§ EXTRACTED DATA:
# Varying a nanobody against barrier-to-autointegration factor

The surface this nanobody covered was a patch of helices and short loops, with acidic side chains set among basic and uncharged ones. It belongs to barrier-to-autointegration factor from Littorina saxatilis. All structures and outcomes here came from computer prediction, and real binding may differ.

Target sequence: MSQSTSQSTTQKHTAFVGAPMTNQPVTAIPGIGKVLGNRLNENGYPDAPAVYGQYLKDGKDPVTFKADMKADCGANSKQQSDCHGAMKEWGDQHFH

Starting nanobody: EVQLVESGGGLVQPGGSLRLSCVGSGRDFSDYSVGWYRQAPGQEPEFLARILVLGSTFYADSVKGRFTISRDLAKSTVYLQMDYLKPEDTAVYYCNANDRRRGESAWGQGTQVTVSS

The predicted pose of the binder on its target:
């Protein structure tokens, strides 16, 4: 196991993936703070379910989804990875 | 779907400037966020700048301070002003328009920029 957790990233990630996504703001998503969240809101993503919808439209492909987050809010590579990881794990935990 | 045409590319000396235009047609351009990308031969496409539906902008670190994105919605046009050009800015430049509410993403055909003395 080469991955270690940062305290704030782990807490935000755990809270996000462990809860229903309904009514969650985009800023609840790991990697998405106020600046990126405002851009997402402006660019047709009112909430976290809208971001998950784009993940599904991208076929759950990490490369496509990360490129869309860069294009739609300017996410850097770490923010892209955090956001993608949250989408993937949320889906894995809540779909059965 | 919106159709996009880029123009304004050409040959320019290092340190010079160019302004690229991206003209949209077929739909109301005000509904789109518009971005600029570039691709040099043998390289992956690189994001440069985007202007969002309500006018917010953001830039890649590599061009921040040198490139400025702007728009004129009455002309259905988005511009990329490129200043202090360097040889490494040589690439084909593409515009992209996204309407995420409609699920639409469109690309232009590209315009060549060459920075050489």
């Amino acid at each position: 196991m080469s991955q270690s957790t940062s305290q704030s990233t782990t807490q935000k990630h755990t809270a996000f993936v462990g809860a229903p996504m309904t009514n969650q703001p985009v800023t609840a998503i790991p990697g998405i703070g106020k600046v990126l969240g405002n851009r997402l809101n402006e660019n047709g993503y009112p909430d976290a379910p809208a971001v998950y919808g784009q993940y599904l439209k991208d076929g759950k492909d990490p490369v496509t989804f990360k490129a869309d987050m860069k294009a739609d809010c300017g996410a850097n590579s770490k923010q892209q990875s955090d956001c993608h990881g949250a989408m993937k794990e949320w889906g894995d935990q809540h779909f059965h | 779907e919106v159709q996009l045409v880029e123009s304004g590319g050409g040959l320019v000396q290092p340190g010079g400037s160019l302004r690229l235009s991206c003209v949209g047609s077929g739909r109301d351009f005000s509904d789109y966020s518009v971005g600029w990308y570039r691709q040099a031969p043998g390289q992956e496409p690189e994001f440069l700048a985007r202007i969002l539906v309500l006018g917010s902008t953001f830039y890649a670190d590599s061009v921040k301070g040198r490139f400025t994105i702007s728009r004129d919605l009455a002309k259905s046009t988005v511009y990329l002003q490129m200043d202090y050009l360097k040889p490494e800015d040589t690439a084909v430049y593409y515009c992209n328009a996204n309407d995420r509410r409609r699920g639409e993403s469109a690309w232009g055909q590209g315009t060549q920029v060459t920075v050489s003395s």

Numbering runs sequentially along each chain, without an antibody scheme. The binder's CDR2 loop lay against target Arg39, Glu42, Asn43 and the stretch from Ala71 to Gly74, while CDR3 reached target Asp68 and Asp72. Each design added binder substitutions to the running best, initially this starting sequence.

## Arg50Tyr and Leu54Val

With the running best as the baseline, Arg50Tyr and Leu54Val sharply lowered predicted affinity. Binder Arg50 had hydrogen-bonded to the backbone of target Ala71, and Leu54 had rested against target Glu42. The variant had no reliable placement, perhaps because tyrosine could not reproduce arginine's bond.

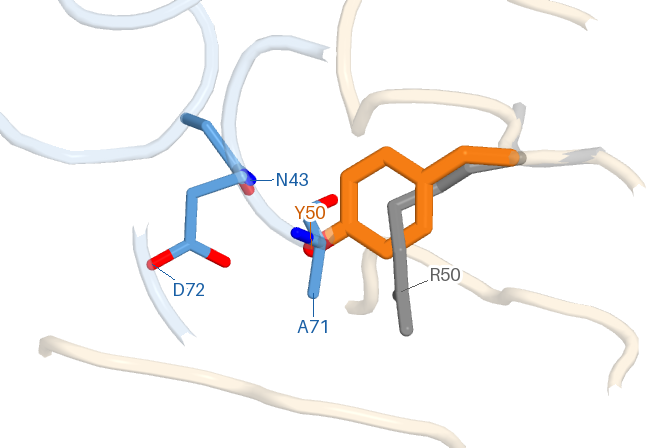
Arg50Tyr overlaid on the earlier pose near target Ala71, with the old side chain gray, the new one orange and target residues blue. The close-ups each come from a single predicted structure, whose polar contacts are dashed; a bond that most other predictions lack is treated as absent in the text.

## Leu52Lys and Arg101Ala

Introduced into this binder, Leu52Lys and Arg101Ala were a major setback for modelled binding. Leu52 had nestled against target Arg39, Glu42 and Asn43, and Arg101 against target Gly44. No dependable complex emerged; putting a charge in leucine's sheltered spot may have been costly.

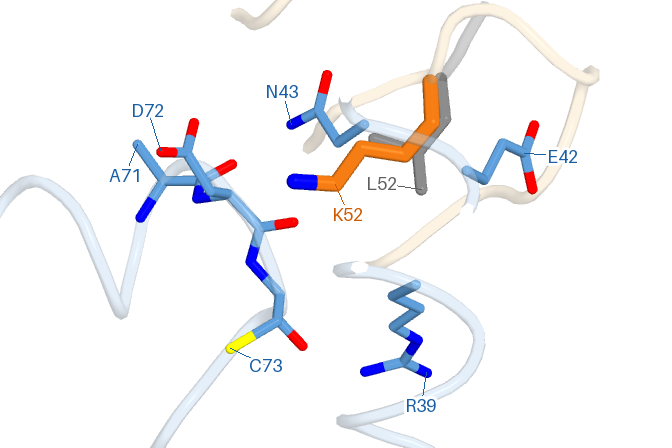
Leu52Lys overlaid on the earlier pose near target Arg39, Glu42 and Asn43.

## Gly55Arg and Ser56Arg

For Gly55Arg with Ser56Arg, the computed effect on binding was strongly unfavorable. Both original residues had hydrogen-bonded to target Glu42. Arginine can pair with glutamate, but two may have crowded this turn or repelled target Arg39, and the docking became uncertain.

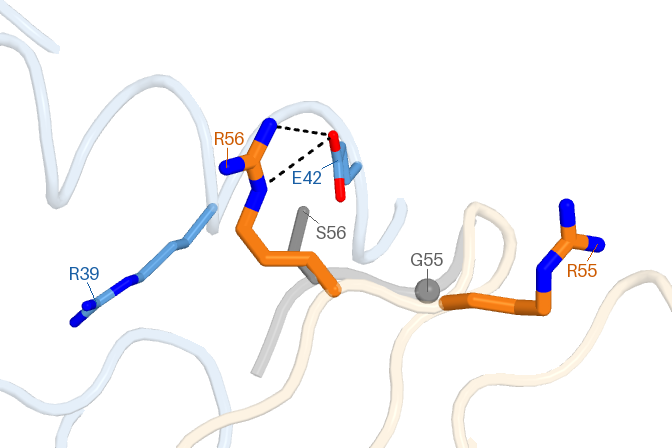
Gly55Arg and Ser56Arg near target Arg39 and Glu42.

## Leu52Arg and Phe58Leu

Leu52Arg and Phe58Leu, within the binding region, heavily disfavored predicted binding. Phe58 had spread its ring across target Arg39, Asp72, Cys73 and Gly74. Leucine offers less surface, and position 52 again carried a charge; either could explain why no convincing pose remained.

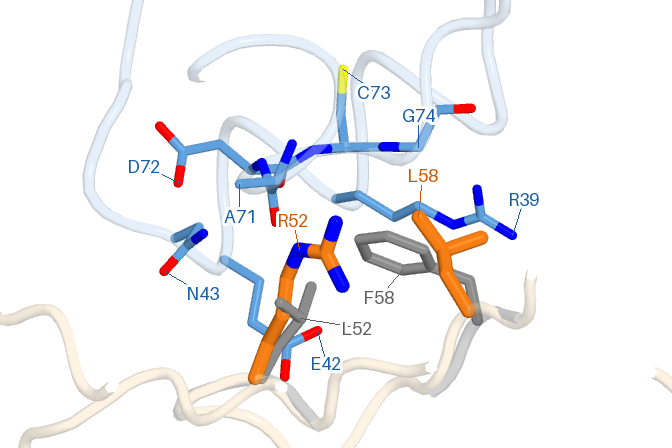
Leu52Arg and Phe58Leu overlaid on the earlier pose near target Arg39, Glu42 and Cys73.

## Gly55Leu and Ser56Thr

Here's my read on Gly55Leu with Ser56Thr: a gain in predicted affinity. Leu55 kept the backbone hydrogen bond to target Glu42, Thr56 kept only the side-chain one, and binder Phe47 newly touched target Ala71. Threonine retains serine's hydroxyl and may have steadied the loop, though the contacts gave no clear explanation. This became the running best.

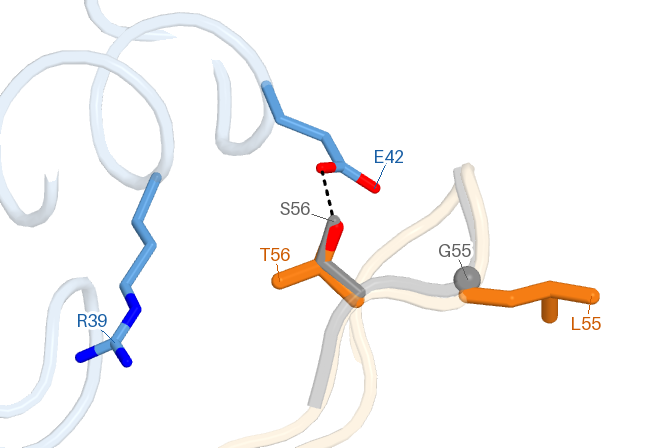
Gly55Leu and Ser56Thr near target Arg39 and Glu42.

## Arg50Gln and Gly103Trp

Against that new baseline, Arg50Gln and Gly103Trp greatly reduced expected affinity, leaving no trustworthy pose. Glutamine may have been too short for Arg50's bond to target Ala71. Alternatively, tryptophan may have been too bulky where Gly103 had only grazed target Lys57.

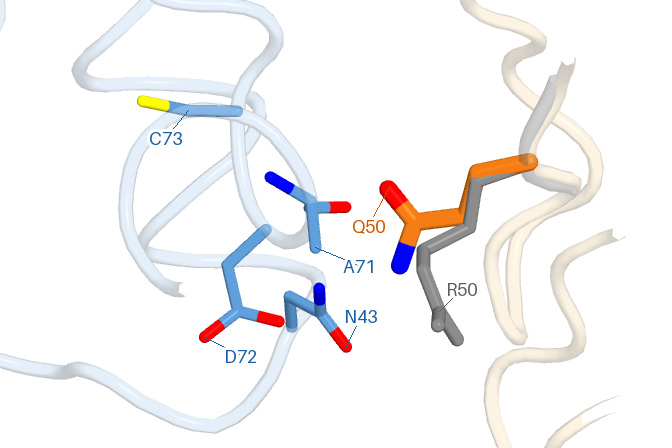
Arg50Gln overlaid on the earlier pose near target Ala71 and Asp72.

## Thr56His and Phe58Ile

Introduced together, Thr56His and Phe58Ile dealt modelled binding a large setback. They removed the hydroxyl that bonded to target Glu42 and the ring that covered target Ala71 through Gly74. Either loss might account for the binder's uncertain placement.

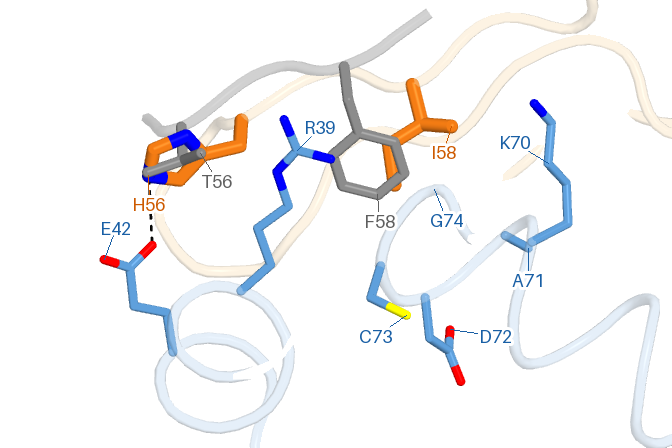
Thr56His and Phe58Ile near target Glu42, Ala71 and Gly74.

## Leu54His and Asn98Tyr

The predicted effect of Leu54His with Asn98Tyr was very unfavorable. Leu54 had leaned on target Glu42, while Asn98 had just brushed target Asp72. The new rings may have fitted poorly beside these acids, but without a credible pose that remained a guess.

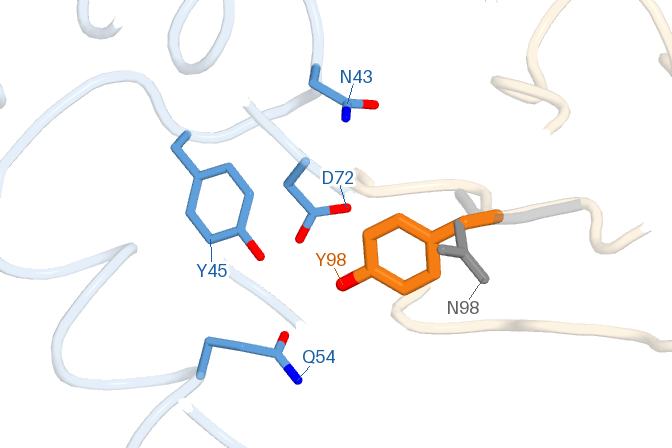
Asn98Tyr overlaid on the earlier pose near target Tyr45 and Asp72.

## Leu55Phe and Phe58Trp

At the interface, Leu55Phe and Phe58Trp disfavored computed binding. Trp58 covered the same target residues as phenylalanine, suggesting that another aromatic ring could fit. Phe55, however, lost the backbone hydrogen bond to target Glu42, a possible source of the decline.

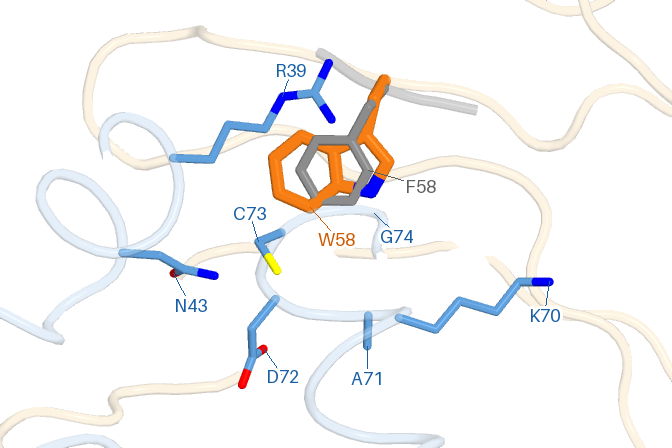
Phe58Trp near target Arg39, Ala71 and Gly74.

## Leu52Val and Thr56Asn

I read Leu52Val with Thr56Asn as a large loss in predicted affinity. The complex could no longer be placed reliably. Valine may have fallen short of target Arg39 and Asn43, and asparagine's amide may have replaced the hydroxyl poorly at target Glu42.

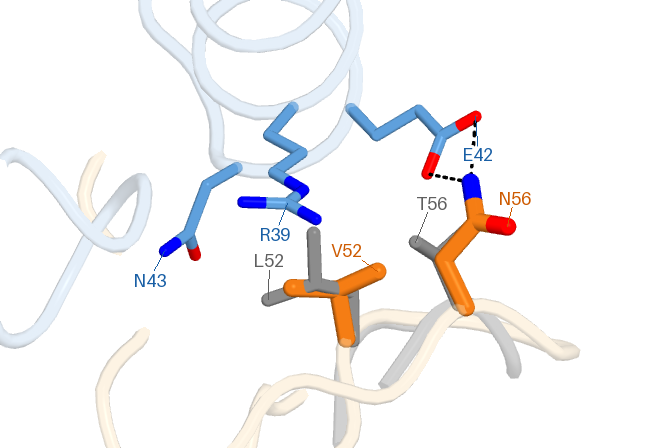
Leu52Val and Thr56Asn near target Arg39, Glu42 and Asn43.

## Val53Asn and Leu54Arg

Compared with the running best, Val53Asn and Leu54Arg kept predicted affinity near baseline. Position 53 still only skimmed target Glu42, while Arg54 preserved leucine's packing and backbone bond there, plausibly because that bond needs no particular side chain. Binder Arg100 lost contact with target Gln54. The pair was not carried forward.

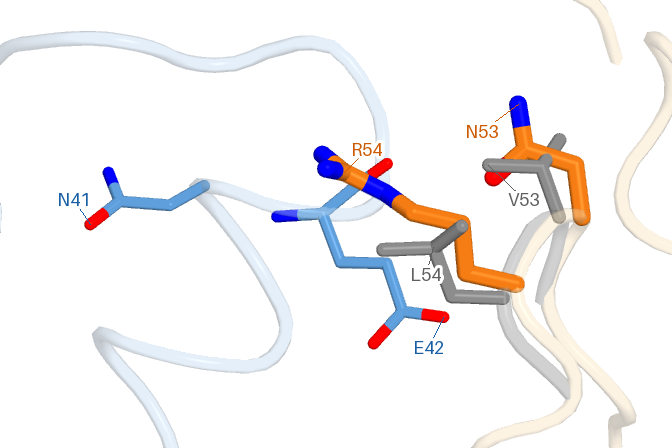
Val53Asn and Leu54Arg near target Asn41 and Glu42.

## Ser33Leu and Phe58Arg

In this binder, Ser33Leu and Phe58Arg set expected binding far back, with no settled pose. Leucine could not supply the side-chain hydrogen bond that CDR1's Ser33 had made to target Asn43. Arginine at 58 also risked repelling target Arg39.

§ WHAT TO DO: Go through the records above and copy each line where "nanobody" is found.

§ EXERCISE OUTPUT:
# Varying a nanobody against barrier-to-autointegration factor
The surface this nanobody covered was a patch of helices and short loops, with acidic side chains set among basic and uncharged ones. It belongs to barrier-to-autointegration factor from Littorina saxatilis. All structures and outcomes here came from computer prediction, and real binding may differ.
Starting nanobody: EVQLVESGGGLVQPGGSLRLSCVGSGRDFSDYSVGWYRQAPGQEPEFLARILVLGSTFYADSVKGRFTISRDLAKSTVYLQMDYLKPEDTAVYYCNANDRRRGESAWGQGTQVTVSS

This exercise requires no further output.